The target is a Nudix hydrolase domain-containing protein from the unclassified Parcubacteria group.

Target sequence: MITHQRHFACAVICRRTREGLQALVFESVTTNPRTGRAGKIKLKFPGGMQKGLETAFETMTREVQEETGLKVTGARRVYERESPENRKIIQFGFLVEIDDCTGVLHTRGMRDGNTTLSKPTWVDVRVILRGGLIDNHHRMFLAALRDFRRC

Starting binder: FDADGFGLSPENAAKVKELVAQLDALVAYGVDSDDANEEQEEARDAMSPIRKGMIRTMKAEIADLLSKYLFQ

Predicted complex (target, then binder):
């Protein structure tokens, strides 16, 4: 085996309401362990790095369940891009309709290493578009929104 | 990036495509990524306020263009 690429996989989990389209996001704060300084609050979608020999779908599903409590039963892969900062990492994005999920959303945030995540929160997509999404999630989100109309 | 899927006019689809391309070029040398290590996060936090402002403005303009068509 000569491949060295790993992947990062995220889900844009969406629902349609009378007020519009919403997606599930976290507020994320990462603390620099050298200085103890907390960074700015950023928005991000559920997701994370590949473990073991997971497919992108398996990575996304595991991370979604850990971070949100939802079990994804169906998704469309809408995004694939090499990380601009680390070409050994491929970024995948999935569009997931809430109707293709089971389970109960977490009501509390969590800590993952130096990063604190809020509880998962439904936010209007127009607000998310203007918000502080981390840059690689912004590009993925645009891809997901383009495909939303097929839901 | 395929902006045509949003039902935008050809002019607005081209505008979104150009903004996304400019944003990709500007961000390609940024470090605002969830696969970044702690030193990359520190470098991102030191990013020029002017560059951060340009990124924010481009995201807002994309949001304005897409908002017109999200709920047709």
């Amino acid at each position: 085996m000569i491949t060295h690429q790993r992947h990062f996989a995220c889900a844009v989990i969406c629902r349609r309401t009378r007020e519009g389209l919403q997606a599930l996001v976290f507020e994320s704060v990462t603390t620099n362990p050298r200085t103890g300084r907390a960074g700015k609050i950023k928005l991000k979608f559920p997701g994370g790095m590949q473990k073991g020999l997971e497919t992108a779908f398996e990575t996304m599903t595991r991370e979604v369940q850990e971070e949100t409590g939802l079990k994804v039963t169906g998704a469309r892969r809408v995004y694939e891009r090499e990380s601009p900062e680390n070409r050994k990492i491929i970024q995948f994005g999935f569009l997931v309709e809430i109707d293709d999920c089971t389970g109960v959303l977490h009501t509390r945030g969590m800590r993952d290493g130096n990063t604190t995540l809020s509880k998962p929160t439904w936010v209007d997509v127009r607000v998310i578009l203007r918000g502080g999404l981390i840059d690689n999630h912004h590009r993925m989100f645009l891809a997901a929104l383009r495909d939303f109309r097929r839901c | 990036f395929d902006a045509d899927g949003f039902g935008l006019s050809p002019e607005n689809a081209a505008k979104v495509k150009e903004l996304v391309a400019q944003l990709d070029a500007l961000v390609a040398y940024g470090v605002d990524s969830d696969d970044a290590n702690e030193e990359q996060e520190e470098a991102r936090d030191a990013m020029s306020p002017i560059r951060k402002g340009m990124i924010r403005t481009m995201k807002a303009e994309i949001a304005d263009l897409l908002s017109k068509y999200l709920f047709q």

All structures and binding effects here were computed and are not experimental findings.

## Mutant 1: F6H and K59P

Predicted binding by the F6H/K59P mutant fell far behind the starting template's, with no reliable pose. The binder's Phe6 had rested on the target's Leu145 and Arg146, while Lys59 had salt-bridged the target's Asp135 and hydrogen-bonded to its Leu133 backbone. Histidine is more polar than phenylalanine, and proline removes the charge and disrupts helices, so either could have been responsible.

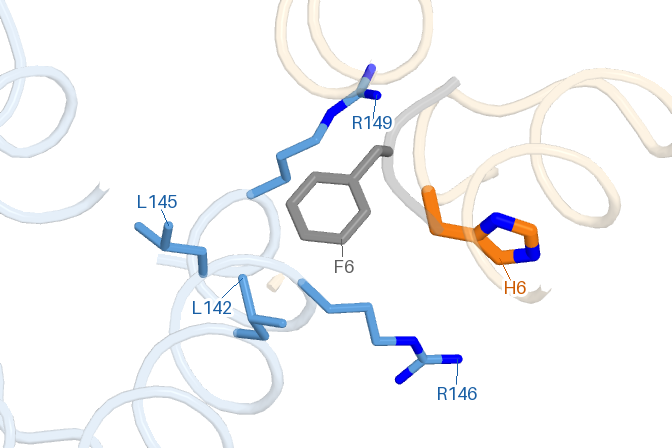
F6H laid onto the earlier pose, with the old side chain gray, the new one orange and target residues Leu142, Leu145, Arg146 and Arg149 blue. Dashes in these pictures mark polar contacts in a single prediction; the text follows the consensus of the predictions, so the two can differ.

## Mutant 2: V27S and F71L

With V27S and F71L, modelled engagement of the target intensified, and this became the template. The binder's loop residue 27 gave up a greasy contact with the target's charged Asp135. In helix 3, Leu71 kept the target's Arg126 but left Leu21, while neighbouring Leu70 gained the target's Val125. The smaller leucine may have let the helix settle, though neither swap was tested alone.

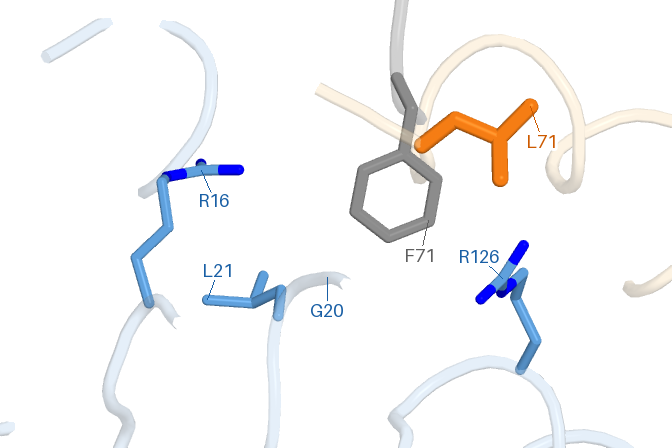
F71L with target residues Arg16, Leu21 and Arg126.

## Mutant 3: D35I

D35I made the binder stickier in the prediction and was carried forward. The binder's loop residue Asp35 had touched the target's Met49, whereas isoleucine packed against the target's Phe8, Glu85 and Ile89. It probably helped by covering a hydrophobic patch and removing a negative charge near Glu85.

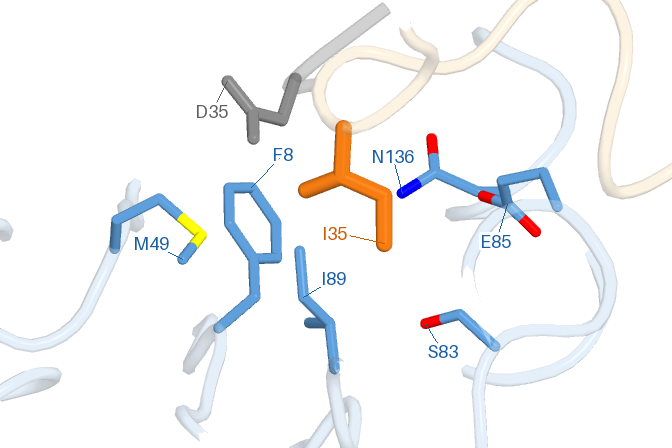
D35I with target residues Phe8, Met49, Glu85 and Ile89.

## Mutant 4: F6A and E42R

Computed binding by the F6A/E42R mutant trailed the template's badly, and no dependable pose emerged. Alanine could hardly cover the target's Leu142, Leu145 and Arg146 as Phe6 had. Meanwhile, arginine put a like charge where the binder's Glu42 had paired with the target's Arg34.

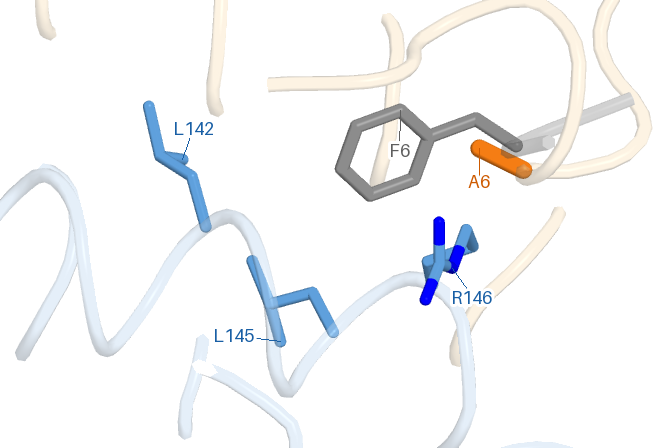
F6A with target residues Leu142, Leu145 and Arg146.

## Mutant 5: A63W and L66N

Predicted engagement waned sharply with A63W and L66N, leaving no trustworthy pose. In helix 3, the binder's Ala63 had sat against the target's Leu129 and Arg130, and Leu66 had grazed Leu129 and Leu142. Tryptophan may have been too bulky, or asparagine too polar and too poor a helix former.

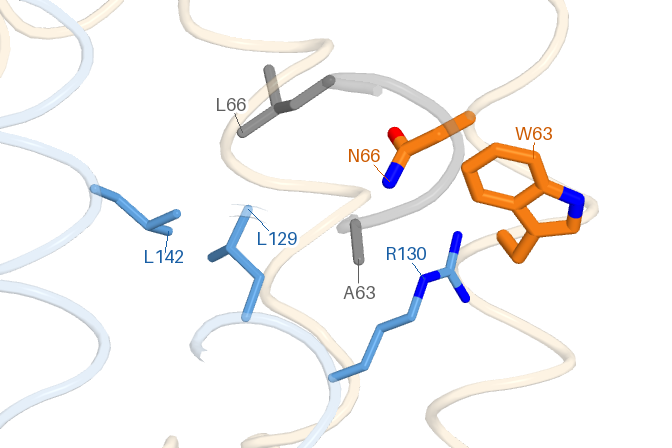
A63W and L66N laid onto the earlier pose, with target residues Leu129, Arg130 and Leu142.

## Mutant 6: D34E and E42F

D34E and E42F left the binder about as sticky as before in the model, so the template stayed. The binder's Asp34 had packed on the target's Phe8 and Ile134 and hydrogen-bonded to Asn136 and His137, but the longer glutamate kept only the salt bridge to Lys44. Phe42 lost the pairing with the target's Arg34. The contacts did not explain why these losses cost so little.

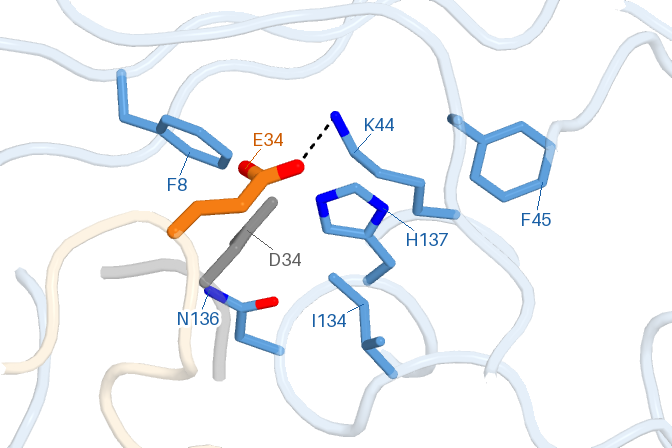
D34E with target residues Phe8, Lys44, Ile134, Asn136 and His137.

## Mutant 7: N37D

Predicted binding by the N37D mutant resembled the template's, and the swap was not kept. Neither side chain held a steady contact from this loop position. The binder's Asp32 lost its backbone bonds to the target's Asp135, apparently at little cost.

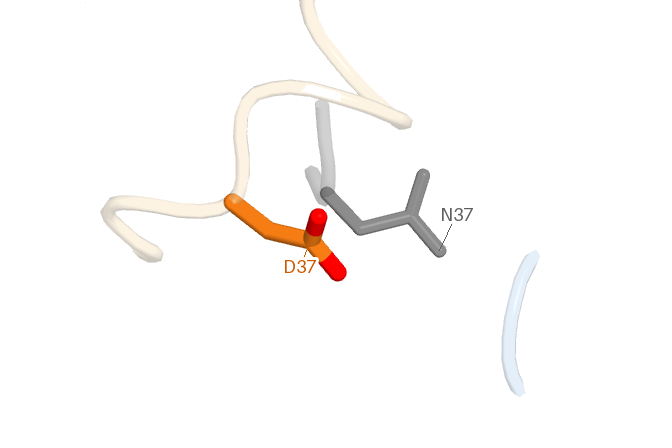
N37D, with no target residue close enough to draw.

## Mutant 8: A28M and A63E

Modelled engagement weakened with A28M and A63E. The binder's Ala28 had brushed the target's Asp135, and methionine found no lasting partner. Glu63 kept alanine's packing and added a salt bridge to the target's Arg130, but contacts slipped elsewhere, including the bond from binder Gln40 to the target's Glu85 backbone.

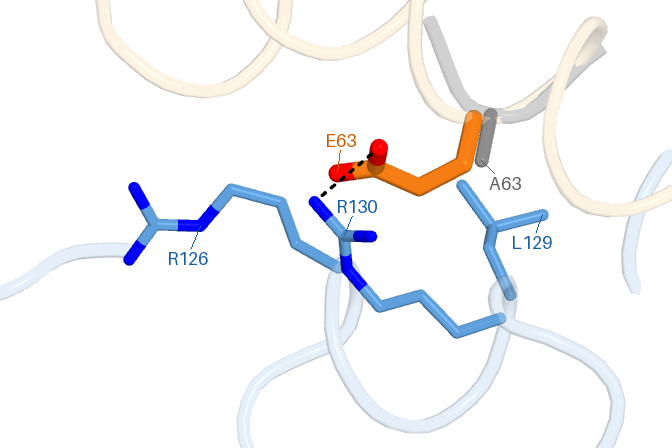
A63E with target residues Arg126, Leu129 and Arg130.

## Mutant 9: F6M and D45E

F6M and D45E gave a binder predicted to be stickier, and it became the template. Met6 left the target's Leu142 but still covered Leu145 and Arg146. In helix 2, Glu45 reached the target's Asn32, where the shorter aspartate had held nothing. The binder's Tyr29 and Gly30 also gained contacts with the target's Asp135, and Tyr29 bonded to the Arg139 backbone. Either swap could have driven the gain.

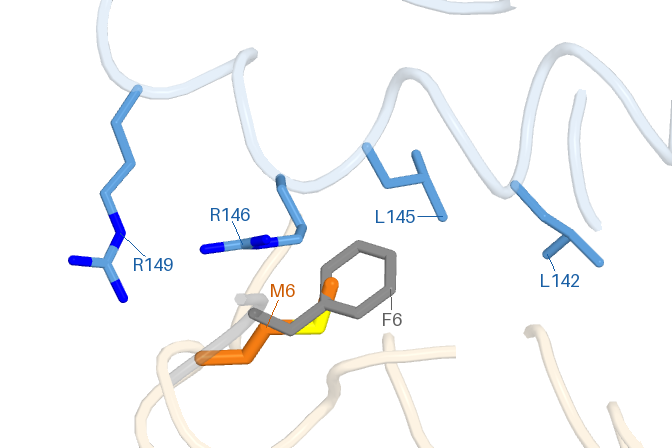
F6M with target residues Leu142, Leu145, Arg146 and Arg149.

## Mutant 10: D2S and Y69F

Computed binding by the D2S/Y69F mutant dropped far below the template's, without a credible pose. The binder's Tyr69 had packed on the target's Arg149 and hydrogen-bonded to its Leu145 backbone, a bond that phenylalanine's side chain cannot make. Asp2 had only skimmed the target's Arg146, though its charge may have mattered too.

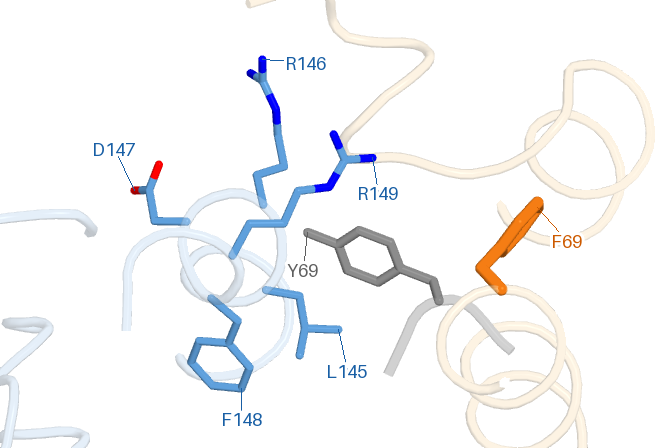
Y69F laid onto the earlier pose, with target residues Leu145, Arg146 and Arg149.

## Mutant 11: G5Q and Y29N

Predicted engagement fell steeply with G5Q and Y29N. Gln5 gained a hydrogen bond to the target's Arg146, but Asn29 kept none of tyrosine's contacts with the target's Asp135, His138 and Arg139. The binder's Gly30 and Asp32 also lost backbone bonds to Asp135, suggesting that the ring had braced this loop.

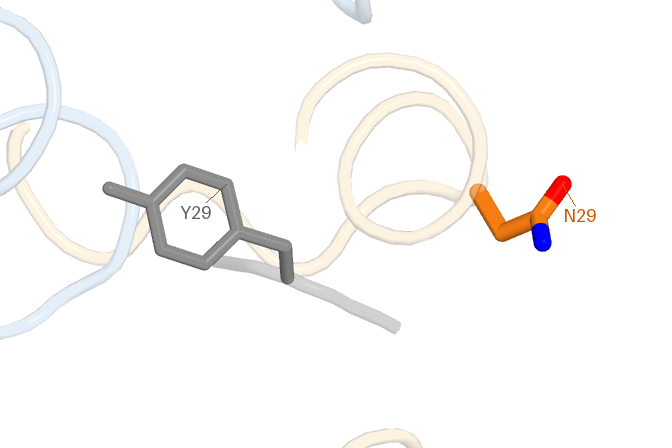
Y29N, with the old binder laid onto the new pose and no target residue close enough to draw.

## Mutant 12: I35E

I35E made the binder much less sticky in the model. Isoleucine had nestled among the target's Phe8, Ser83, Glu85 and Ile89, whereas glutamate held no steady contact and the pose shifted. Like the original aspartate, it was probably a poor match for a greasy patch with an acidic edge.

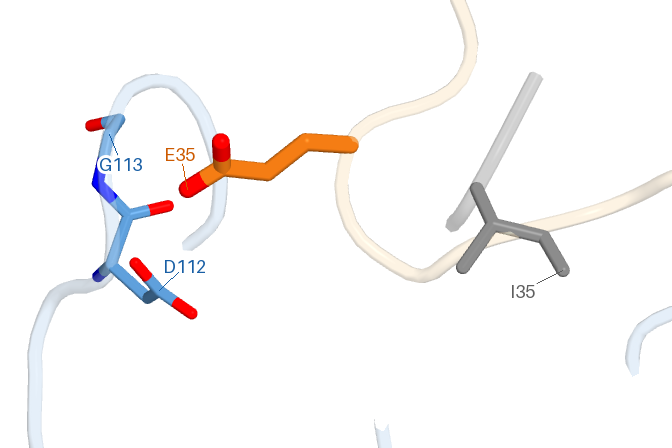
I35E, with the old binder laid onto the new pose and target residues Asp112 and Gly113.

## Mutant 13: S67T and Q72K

• [What you are asked to do] Take the lines from the start of the records through the line holding "Predicted complex (target, then", both included, and please print them exactly, with nothing else.

• [Response]
The target is a Nudix hydrolase domain-containing protein from the unclassified Parcubacteria group.

Target sequence: MITHQRHFACAVICRRTREGLQALVFESVTTNPRTGRAGKIKLKFPGGMQKGLETAFETMTREVQEETGLKVTGARRVYERESPENRKIIQFGFLVEIDDCTGVLHTRGMRDGNTTLSKPTWVDVRVILRGGLIDNHHRMFLAALRDFRRC

Starting binder: FDADGFGLSPENAAKVKELVAQLDALVAYGVDSDDANEEQEEARDAMSPIRKGMIRTMKAEIADLLSKYLFQ

Predicted complex (target, then binder):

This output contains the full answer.